* [Problem details] Below are the records; copy exactly the stretch from the line containing "User: And I" through the line containing "Advisor: This is", both ends included, and nothing else.

(Data extracted from a collection)
*** Block opens ***

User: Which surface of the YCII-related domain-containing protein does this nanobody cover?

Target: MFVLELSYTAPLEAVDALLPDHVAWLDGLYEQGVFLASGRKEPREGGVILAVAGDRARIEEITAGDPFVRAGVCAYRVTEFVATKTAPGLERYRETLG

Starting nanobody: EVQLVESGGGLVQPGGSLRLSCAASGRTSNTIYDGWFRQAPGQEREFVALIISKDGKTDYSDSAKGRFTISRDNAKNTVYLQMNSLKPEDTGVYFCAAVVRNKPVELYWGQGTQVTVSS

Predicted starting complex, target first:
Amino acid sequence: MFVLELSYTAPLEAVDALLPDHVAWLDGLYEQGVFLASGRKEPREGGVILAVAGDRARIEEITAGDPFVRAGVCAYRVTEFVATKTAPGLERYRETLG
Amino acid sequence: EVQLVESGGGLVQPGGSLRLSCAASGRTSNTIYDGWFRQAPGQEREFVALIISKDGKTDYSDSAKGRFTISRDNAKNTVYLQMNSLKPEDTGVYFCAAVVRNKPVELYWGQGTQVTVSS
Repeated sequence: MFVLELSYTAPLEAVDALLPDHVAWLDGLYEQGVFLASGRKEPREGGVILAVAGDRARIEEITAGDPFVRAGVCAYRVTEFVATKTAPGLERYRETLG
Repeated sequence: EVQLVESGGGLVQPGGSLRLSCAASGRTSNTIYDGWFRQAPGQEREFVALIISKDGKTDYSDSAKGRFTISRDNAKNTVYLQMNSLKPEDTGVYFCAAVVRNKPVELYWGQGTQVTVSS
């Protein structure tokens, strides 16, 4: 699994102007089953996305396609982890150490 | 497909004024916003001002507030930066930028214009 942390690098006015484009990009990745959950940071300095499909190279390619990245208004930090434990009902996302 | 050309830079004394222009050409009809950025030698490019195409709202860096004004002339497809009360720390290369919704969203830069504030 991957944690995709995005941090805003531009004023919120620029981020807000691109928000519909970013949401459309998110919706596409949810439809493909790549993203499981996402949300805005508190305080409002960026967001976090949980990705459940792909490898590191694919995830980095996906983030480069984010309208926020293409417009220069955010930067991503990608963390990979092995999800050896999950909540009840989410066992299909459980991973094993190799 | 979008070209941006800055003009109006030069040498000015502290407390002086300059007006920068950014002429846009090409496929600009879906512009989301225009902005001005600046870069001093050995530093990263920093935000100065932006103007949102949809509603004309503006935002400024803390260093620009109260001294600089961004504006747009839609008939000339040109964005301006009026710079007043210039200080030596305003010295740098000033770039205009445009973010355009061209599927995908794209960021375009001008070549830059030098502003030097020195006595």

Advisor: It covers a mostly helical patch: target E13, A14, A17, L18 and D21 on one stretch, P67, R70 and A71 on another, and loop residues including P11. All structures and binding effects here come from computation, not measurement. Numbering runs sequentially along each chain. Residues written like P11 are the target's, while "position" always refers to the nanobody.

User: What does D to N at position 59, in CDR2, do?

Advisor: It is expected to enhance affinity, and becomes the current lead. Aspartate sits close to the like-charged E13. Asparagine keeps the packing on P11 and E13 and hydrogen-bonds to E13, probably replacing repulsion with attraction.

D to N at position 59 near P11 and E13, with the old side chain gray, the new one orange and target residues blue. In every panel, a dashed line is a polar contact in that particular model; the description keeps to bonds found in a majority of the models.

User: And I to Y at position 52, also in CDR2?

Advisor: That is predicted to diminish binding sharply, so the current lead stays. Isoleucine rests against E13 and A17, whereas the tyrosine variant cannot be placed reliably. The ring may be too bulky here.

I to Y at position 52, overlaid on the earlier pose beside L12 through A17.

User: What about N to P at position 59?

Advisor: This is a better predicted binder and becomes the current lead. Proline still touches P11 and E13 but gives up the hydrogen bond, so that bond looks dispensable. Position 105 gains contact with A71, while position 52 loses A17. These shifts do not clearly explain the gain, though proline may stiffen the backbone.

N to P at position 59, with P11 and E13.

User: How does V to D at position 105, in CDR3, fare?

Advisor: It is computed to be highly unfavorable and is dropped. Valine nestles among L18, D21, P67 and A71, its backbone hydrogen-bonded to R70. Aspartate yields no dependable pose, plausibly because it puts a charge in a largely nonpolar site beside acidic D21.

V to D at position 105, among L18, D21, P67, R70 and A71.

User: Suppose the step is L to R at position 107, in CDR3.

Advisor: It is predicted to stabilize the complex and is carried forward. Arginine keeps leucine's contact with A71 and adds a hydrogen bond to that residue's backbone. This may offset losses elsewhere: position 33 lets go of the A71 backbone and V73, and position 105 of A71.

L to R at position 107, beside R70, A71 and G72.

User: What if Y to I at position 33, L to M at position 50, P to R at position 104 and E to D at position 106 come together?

*** Block closes ***

* [Reply]
User: And I to Y at position 52, also in CDR2?

Advisor: That is predicted to diminish binding sharply, so the current lead stays. Isoleucine rests against E13 and A17, whereas the tyrosine variant cannot be placed reliably. The ring may be too bulky here.

I to Y at position 52, overlaid on the earlier pose beside L12 through A17.

User: What about N to P at position 59?

Advisor: This is a better predicted binder and becomes the current lead. Proline still touches P11 and E13 but gives up the hydrogen bond, so that bond looks dispensable. Position 105 gains contact with A71, while position 52 loses A17. These shifts do not clearly explain the gain, though proline may stiffen the backbone.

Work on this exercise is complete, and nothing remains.